Stories
Of Reincarnation
by Jenny Smedley
What does reincarnation mean? There are many belief systems based around the theory that when our physical bodies die, our souls do not end, or go to be judged by a harsh God, but that instead we are reborn in another body, to learn more lessons. Jesus did endorse this belief. ‘Souls are poured from one into another of different kinds of bodies of the world’ (Jesus – Gnostics. The Gnostics are scriptures that were unearthed accidentally in 1945 by a peasant digging for fertilizer at a place in the Egyptian desert called Nag Hammadi. There were fifty-two separate text written in Coptic, an ancient language translated from the Greek, some of which may have been composed a generation before the first gospel was authored in AD 70.)

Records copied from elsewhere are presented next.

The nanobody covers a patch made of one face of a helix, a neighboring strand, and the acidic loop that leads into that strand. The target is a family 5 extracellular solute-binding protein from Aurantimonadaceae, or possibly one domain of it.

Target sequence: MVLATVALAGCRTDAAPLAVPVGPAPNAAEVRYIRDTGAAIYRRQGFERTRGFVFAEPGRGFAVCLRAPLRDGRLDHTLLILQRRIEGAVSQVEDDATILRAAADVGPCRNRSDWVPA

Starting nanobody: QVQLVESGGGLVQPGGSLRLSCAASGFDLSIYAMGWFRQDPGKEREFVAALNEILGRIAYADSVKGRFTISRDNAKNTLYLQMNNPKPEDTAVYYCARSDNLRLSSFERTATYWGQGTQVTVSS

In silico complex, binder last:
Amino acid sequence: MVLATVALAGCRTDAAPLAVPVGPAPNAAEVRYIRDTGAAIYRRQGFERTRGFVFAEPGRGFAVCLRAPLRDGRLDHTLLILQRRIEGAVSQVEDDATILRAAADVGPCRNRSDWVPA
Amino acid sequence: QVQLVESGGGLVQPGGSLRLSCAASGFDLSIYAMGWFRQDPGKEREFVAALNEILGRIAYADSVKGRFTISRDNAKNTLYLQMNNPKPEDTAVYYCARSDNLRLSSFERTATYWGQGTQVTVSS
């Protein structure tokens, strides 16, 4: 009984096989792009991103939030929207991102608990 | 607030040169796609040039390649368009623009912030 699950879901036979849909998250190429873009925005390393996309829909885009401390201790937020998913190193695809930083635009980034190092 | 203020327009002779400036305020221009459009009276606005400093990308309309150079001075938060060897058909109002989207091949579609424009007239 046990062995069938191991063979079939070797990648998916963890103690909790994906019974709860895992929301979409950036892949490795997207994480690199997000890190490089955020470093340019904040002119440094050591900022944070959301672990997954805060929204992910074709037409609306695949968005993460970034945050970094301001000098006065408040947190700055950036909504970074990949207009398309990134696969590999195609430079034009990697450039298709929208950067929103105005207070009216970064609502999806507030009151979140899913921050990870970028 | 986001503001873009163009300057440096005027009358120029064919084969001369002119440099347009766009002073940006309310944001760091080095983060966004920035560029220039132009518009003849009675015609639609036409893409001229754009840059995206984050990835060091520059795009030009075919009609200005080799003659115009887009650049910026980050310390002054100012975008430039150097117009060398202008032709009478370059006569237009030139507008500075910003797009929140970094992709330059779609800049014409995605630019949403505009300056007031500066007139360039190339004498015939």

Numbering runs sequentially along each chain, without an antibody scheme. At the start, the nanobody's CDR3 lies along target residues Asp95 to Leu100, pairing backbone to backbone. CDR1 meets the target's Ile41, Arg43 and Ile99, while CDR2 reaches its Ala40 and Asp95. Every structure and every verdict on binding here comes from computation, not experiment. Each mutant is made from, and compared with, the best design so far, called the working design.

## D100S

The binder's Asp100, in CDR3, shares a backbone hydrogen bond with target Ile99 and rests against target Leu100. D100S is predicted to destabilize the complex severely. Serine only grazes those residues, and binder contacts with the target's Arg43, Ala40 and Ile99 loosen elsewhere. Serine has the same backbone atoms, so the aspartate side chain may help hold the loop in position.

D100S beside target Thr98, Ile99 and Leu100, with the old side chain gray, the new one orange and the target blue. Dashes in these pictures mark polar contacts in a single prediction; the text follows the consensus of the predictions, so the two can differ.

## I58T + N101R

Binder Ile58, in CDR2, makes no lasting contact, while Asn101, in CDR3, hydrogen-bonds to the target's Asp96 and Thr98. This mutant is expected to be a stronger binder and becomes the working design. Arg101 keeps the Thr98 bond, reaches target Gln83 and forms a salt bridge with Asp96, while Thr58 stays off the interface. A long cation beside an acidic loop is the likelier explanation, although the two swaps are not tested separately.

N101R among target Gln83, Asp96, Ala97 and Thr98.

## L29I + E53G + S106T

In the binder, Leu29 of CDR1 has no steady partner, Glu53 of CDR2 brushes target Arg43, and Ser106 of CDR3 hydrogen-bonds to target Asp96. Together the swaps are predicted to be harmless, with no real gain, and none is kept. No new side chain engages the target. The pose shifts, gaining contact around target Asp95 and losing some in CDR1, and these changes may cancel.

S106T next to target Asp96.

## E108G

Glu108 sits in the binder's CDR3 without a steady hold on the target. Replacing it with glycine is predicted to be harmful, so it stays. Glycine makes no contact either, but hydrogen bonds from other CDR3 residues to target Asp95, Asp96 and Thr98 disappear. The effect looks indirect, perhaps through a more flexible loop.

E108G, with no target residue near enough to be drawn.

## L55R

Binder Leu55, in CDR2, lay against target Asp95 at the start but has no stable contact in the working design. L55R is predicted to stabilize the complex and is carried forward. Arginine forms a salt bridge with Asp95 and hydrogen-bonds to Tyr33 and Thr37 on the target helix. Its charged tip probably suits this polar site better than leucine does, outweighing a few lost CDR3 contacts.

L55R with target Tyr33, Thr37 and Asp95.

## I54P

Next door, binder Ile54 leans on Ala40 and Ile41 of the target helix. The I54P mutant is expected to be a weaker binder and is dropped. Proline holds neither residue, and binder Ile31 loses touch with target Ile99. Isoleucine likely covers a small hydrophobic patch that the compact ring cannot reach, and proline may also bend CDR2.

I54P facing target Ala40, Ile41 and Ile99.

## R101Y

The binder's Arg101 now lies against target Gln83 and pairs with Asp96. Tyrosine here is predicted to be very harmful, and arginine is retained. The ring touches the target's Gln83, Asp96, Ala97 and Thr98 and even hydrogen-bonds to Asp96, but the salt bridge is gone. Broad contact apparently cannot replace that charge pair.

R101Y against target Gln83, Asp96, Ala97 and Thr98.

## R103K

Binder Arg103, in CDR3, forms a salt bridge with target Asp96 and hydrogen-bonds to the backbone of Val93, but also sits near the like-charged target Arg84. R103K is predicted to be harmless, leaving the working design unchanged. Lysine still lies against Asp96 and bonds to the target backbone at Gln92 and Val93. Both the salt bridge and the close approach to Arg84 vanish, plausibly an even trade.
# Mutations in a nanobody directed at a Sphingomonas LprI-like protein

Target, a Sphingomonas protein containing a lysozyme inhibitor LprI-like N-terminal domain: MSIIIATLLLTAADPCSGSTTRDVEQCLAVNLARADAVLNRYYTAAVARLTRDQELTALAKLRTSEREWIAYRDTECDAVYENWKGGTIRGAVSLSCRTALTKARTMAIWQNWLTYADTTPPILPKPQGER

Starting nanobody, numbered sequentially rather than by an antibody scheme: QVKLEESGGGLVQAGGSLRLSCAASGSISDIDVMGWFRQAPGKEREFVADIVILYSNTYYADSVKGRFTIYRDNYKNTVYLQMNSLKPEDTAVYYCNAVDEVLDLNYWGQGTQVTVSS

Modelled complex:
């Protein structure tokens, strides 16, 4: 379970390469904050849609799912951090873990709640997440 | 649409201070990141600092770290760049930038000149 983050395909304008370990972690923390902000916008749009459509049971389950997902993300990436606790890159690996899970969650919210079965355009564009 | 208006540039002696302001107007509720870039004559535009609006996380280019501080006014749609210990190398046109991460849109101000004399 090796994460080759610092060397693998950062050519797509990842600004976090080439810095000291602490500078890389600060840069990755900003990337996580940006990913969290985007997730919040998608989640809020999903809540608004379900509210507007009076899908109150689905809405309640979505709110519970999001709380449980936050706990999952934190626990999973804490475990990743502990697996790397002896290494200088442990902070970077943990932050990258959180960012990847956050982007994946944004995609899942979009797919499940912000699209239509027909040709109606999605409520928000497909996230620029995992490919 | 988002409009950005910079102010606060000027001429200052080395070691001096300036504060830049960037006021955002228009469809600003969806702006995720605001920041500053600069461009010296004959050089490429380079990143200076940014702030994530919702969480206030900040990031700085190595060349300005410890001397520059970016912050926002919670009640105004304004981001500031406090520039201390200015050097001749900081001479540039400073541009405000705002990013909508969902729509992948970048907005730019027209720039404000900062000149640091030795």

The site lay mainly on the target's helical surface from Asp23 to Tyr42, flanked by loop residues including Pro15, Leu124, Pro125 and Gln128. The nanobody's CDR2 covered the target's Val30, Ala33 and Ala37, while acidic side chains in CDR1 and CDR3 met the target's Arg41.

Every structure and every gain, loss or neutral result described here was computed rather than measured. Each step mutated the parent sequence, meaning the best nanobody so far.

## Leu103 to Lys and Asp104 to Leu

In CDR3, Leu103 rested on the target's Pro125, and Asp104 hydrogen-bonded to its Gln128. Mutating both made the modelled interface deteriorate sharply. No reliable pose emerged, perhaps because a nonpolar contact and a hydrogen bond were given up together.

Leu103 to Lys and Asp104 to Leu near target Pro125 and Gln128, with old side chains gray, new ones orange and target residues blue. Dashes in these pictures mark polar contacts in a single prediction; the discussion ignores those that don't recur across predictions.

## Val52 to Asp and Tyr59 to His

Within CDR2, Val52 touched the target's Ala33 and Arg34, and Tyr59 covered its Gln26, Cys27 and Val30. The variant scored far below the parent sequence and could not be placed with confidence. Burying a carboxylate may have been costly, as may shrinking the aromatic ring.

One theory is that we begin our existence as primitive souls; blank sheets. A new soul is clean and pure; unblemished and open, but these souls need to progress. They need to learn and be
colored by emotional experiences in order to grow, and physical existence is the only way they can do that.
Each soul starts off divided into many parts – and passes through many stages on its journey to
fulfillment; perhaps being divided into thousands of blades of grass, plants or trees, and then,
colored by its experiences, it will be ready to accept life as an animal or fish, and could next reappear for instance, as two thousand tadpoles. As each tadpole dies that part of the soul returns to its base, changed by its life. When all two thousand elements are returned, the soul will progress further through the animal chain, and eventually it progresses through higher animals, until finally it becomes divided into two dogs, two apes, two cats or two horses. If the soul progresses enough, then at the deaths of these hosts, it will become a human for the first time. If you own an animal that seems incredibly knowing and intelligent, maybe even self-aware, then it is your duty to nurture this soul on its journey. For only by being treated with compassion and understanding will this creature become unafraid of men and therefore be able to become one.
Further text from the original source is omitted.